At the heart of the contentious issue lie questions of whether newly implemented trucking rules should apply to semi drivers operating on farms.
Any suggestion of implementing a two-tiered system is ‘ridiculous’ to Michelle Straschnitzki, whose son Ryan Straschnitzki was paralyzed in the April 2018 crash that killed 16 and injured 13.
"If you’re driving a truck on a highway, you should have to take all the proper courses,"Straschnitzki told CTV News.
"If you don’t believe that," she added, "then I invite you to take a trip out to Humboldt to Nipawin and see the memorial site,"
The driver of the semi, Jaskirat Singh Sidhu of Calgary, pleaded guilty to 29 counts of dangerous driving; his training and inexperience as a driver were cited as factors in the crash.
He was sentenced to eight years in prison.
The new regulations came into effect March 1, under the previous NDP government.
"Let me be completely clear: no decisions have been made or will be made until we hear from all interested parties about the best way to proceed," Transportation Minister Ric Mciver said in a statement provided to CTV, which also indicated safety is the ‘top priority’ for the provincial government.
Premier Jason Kenney emphasized the same point Tuesday, when asked about the matter at a press conference, but also hinted that they are looking at potentially relaxing the rules for those in the agriculture sector.

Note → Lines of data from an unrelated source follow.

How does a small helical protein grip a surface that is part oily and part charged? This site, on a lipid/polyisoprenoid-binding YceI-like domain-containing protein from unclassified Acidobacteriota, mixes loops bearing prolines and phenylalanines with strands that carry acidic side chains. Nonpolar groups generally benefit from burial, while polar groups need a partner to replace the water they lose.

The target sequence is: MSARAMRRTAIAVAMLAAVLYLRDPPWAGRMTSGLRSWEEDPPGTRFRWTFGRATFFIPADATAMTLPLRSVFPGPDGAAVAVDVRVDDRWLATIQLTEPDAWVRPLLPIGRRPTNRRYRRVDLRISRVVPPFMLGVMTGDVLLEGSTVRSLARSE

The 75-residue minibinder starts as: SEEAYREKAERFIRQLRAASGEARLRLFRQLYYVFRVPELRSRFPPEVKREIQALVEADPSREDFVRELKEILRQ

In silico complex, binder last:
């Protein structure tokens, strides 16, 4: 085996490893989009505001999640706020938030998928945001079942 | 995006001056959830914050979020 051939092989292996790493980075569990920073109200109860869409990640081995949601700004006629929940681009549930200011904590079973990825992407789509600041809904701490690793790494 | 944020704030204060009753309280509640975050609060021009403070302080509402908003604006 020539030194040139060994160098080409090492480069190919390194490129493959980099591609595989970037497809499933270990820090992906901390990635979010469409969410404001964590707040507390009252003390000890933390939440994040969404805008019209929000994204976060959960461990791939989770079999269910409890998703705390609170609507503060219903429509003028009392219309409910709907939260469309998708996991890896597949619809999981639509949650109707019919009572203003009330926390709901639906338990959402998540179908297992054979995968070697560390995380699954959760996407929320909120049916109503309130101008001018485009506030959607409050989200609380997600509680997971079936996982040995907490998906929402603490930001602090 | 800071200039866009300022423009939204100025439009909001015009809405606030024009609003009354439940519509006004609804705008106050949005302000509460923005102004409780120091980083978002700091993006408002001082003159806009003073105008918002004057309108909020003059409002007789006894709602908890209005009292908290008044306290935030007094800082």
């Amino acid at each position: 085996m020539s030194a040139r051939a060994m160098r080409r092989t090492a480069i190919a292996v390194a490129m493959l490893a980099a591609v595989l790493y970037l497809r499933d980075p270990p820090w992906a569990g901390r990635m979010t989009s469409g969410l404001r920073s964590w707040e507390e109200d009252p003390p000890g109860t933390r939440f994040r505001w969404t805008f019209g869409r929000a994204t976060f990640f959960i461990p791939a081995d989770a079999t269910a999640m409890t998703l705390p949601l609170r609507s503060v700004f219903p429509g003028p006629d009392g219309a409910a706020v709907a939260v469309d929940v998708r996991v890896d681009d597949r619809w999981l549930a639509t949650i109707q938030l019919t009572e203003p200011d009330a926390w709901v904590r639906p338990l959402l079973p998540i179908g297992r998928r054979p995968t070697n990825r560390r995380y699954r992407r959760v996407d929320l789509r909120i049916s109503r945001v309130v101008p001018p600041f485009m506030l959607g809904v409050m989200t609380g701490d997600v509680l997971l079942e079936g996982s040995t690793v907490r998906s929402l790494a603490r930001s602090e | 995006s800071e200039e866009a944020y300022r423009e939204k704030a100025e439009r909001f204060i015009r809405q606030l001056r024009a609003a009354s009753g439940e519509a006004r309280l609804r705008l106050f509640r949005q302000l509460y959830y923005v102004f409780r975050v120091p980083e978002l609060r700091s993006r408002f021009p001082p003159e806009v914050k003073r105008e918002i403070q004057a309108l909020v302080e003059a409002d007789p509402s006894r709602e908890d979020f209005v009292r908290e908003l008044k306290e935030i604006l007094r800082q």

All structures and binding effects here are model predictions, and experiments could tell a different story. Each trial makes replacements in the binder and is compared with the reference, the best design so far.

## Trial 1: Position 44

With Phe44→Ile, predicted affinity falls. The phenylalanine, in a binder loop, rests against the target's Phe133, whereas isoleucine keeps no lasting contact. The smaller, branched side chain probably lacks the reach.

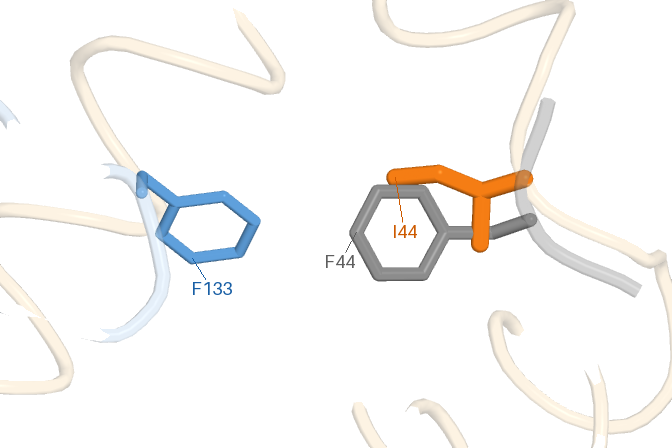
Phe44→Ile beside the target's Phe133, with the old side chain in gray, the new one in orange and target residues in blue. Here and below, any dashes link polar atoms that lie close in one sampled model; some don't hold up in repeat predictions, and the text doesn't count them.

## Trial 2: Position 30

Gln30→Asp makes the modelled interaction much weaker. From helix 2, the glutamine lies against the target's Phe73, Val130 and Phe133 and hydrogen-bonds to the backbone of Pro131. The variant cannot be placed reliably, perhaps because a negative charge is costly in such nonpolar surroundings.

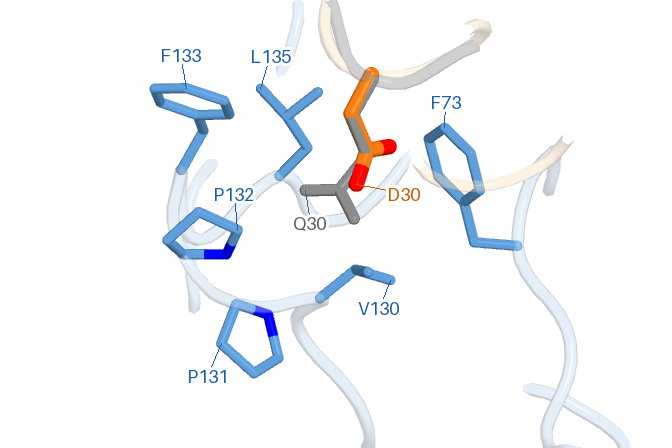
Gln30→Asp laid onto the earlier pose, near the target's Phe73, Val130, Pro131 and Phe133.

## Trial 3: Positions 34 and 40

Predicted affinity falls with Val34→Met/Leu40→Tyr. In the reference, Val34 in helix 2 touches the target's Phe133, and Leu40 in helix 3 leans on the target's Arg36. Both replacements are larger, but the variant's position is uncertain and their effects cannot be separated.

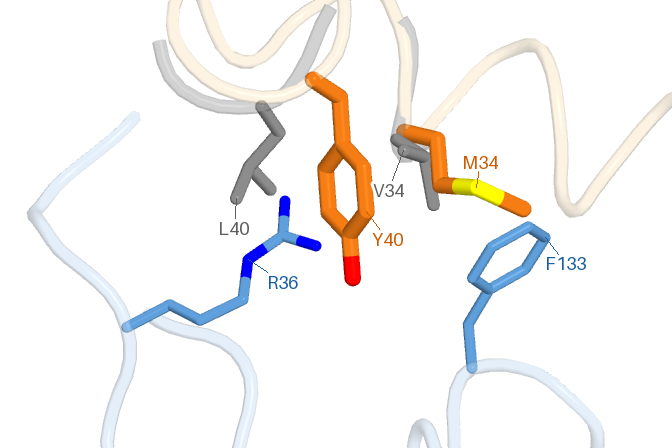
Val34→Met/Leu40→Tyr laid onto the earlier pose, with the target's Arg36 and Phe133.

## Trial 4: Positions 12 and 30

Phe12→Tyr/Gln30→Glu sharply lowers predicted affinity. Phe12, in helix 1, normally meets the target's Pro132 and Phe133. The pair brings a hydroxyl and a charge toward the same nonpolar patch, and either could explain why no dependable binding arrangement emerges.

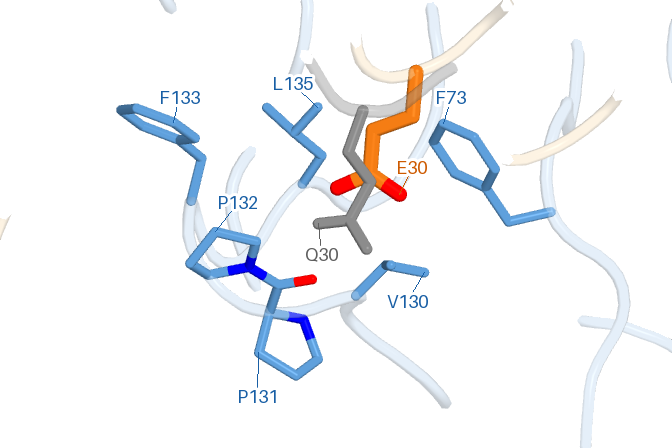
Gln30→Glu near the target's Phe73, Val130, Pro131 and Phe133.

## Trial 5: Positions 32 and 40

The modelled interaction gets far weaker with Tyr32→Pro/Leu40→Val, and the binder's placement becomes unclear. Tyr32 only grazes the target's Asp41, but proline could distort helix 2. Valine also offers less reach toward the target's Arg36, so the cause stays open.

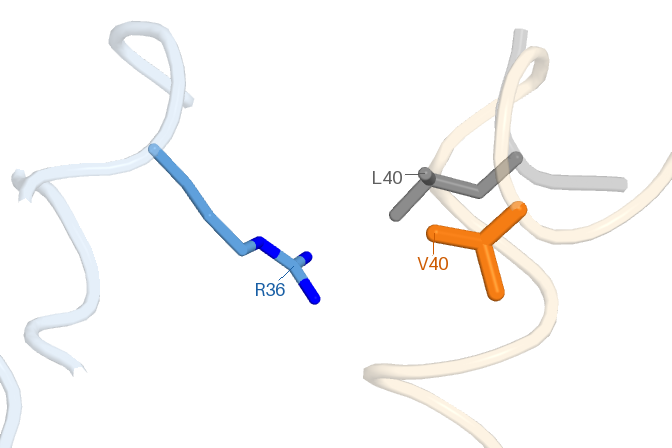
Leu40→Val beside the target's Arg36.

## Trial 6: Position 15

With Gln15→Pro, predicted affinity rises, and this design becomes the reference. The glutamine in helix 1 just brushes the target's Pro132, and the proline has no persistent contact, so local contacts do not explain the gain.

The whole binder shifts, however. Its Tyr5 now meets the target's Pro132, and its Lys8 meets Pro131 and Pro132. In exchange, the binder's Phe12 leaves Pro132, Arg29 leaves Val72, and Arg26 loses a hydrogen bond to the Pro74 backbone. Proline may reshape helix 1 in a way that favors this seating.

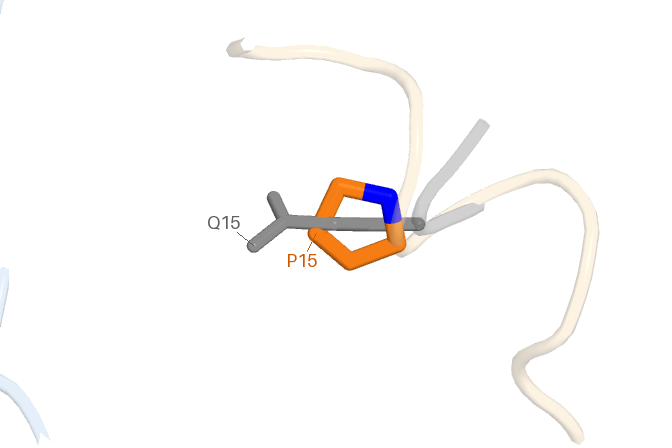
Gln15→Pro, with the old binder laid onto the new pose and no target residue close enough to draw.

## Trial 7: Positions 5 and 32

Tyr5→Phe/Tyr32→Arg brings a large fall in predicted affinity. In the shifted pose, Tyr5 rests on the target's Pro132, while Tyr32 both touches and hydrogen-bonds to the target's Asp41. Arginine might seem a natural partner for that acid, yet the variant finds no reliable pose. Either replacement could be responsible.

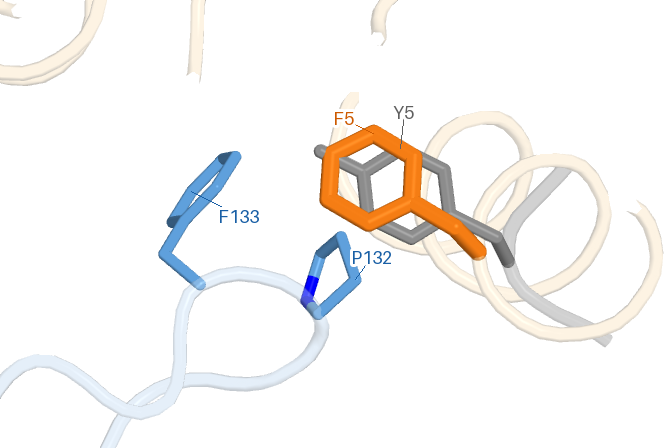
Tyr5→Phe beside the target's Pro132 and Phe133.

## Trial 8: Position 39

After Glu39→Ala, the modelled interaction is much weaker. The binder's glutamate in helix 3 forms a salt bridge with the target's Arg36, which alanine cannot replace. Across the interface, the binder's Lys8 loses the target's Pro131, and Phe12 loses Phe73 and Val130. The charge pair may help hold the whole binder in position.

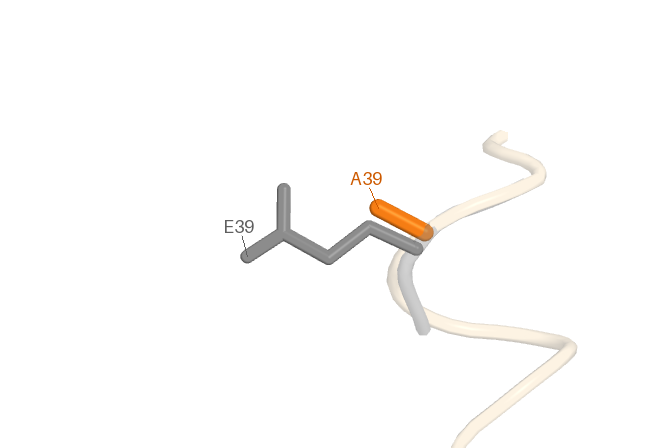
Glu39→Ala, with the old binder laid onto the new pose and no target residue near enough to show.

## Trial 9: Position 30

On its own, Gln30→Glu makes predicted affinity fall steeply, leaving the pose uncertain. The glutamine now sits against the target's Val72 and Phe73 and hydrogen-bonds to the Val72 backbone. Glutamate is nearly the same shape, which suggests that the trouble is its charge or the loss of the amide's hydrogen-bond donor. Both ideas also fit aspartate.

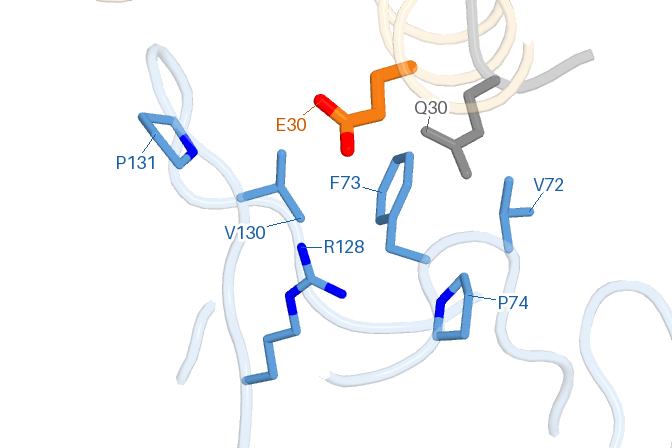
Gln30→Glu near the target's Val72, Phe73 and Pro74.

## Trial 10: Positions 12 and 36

"If a farmer is simply taking their grain truck to the local elevator or perhaps to a regional terminal, and they have a perfect driving record, and they’re, they’re just driving their own product I think that some consideration might be given there cause they’re not professional truckers in that case, they’re not full-time truckers," Kenney said.
Toby Boulet, the father of Logan Boulet who was killed in the bus crash, tweeted that the notion commercial and farm trucking are different is ‘wrong’.
Straschnitzki says he plays to keep fighting for even stricter regulations for those behind the wheel of a truck.
"It’s up to us to keep pushing, keep pressuring them to make the changes that need to be made," she said.